Saturday, July 25, 2009

A glass wall

In the interest of transparency, here's my confession:
It (still) feels like there's some sort of wall between me and my emotions, me and the world, me and God (excuse the poor grammar--I always say one should learn the rules, stick to the rules--so that one can purposely break them for effect).  In other words, I'm walled inside a glass cube, and though I can see out, I can't hear, or touch the glories of creation, nor taste that the Lord is Good.  Everything feels muted...and I don't know how to break down that wall.  In fact, I'm not certain I'm even capable of it on my own.  Only God can do this for me.  God, whose ways I know and trust, who I believe is there, seems silent.  Perhaps the operative word is "seems" but somehow that 'seems' makes me feel a distance that might not actually be there.  Or myabe He's just beyond this erected wall, just waiting for me to reach out.  But all the build-up of physical pain, professional disappointment, worldly uselessness paralyzes me. 

Do I trust Him anyway? Do I go about my life in faith that He is at work, is bent on shattering this glass wall?  Has purpose and intention in the apparent silence?  Sometimes I do...trust that I mean.  But other times I just sit here, doing nothing--REALLY doing nothing.

I want to trust Him, want to feel the corresponding lightness (even when I'm in intense physical discomfort) that comes with full awareness of His Spirit within.  I've lived in that fullness before, I know the joy of such favor.  Am I selfish to want it always?

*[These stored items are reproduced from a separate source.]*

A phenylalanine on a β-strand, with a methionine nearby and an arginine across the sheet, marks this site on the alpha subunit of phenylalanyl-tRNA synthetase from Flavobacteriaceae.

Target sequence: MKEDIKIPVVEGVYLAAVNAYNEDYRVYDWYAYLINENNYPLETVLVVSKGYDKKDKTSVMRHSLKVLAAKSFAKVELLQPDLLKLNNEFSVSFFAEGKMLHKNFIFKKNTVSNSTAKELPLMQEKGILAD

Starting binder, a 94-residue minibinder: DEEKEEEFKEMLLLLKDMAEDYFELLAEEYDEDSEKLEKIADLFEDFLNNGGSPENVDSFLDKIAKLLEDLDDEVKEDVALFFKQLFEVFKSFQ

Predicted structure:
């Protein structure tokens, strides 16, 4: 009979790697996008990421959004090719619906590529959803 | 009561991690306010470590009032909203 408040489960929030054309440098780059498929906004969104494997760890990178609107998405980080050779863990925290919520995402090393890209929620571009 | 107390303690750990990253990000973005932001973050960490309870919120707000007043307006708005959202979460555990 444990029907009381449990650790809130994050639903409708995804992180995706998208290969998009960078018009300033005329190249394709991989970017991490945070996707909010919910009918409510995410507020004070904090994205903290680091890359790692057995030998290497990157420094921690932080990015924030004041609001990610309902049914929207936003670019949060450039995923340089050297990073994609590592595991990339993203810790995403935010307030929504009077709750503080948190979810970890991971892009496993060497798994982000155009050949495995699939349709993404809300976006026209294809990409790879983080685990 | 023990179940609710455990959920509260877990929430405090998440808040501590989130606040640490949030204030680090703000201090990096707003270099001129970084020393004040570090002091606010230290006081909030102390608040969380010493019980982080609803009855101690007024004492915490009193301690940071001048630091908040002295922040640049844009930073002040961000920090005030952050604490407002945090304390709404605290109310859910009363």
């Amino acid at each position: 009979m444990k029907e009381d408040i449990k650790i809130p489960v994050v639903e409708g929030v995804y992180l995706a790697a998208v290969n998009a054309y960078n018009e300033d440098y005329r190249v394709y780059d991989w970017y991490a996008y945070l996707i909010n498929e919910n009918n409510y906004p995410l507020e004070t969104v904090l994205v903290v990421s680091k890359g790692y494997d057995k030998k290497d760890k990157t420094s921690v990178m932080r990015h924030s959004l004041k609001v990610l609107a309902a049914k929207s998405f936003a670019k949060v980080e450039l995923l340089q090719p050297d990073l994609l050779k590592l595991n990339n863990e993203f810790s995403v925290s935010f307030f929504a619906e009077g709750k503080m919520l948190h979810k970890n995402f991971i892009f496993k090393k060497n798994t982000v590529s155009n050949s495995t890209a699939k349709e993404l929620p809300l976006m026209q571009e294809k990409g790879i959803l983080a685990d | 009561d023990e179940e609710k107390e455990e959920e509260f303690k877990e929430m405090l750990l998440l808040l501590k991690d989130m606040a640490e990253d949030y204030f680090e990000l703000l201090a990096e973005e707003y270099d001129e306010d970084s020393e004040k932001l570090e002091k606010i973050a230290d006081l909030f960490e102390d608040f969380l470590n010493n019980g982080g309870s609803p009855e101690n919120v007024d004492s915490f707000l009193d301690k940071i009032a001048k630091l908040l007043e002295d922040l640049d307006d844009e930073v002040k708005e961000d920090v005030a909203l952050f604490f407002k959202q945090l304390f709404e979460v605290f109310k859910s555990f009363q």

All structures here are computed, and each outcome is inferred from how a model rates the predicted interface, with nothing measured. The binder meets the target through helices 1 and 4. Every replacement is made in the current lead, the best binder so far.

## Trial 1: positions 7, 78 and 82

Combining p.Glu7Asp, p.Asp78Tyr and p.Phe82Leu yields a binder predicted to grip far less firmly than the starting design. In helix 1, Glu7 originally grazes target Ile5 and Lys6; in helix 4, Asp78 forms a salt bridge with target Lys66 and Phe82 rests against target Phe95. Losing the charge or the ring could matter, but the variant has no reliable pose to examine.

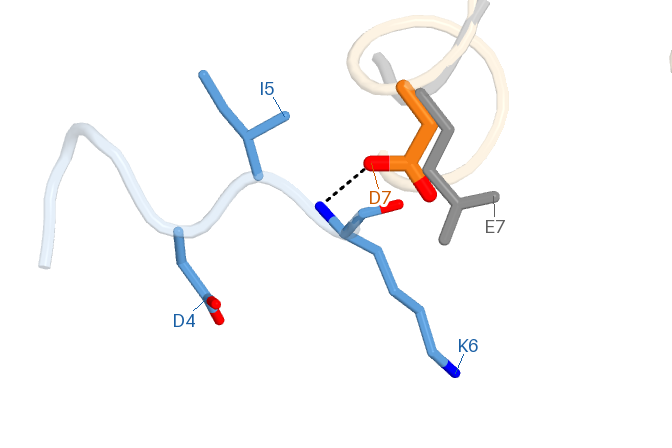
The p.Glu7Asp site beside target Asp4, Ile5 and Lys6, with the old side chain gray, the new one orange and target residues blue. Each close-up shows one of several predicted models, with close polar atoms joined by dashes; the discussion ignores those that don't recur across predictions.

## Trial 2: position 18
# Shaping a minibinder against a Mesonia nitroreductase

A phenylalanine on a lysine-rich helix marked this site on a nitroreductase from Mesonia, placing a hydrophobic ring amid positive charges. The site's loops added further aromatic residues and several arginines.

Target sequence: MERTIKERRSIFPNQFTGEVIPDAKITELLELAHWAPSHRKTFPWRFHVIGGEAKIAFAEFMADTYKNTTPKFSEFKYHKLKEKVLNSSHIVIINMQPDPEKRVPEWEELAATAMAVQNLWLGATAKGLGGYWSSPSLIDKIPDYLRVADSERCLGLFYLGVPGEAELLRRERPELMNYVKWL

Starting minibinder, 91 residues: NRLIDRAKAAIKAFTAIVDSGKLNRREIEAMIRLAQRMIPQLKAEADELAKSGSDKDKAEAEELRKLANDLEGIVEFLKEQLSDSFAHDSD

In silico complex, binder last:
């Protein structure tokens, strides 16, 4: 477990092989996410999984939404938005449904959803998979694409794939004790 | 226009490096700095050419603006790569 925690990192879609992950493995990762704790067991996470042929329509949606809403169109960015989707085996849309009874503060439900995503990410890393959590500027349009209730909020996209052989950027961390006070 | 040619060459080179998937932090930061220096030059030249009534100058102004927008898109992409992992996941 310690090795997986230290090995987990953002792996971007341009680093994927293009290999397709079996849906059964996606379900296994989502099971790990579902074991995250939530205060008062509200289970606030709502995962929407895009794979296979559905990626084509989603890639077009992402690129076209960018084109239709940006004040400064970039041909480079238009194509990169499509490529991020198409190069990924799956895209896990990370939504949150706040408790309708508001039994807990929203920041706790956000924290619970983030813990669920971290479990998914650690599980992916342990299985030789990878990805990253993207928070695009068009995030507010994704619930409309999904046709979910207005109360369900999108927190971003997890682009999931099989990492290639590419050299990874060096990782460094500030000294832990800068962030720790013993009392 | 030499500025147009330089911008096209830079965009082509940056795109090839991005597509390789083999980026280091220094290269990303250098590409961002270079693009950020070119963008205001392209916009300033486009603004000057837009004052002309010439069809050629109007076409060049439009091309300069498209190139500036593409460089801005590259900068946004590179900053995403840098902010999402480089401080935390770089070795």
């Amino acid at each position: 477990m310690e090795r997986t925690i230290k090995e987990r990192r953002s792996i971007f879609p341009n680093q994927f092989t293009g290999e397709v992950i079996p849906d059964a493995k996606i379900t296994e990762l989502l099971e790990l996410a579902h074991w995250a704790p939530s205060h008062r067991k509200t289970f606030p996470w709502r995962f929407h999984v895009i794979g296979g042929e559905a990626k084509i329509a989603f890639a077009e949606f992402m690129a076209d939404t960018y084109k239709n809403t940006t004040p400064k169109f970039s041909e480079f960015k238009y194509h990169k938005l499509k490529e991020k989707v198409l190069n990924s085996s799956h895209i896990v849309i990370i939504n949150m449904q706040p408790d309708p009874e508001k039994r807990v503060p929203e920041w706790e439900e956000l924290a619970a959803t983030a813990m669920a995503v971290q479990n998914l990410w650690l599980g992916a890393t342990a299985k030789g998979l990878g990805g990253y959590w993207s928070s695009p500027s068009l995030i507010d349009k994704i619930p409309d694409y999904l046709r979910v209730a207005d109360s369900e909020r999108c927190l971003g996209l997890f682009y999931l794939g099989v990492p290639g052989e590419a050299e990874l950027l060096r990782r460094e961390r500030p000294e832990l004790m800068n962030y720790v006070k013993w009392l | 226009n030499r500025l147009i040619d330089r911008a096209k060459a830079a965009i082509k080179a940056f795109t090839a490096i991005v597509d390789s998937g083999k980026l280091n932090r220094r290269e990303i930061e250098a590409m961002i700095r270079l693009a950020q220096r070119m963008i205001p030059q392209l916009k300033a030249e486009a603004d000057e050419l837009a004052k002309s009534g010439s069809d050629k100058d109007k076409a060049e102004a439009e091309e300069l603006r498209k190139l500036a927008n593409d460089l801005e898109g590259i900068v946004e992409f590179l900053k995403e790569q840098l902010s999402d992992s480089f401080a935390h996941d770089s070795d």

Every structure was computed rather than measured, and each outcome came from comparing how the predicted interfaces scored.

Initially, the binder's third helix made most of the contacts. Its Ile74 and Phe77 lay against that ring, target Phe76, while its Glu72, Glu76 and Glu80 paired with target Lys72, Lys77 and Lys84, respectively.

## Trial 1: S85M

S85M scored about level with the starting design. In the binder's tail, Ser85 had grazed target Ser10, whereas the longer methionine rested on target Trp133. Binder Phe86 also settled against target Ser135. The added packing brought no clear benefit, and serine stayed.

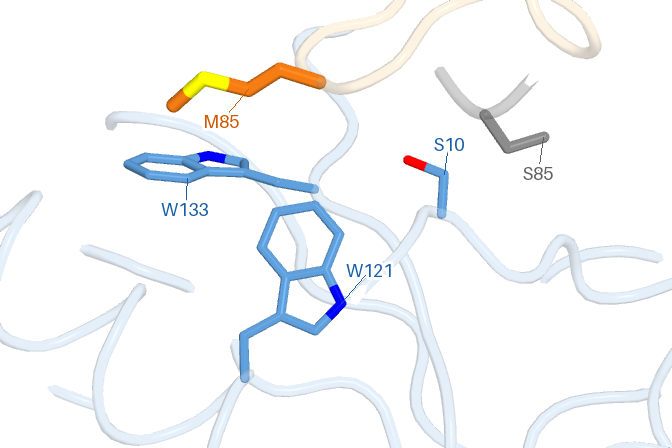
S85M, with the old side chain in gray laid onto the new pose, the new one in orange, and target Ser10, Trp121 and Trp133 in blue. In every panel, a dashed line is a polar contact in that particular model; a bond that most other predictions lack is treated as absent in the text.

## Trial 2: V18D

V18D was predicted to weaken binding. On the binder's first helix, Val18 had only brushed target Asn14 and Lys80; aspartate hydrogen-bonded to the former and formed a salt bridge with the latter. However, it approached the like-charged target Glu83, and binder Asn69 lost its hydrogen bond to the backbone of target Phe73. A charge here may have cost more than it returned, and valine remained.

It's been said that Mother Teresa, who spoke of an early visitation from the Lord that sent her to India, that pushed her into her Nobel-Prize winning, gospel-bent life of service to the poor, spent the last 50 years of her life with looming doubts.  Dwelling in the silence, living more in Holy absence rather than Holy Presence.  Yet she never wavered in her devotion, in her mission, never gave in (at least externally and actively) to those looming doubts.  The doubts weren't the last word of her days or her life.  She was too busy practicing Matthew 25: caring for the sick, feeding the starving, clothing the naked, visiting the imprisoned.  And God, I KNOW, counts it as righteousness, honors her obedience.  Satan's master plan--as much as it depended on her life--was thwarted!

This is the kind of life I want: to obey, to practice His presence, to do for the least of 'these', no matter how silent God is.  No matter how long the silence lasts.

This, then, in my only failing.  Not the silence, not the glass wall, but my paying more attention to that wall, to that silence, than I do to "putting on Christ!"  I don't--I shouldn't--need His voice to know His words, to obey His Word.

Forgive me, Lord.  Move me, give me courage and strength to act, to speak where you ask, what you ask.  To simply live the gospel intentionally, watching for Your backside, if that's the only glimpse I get.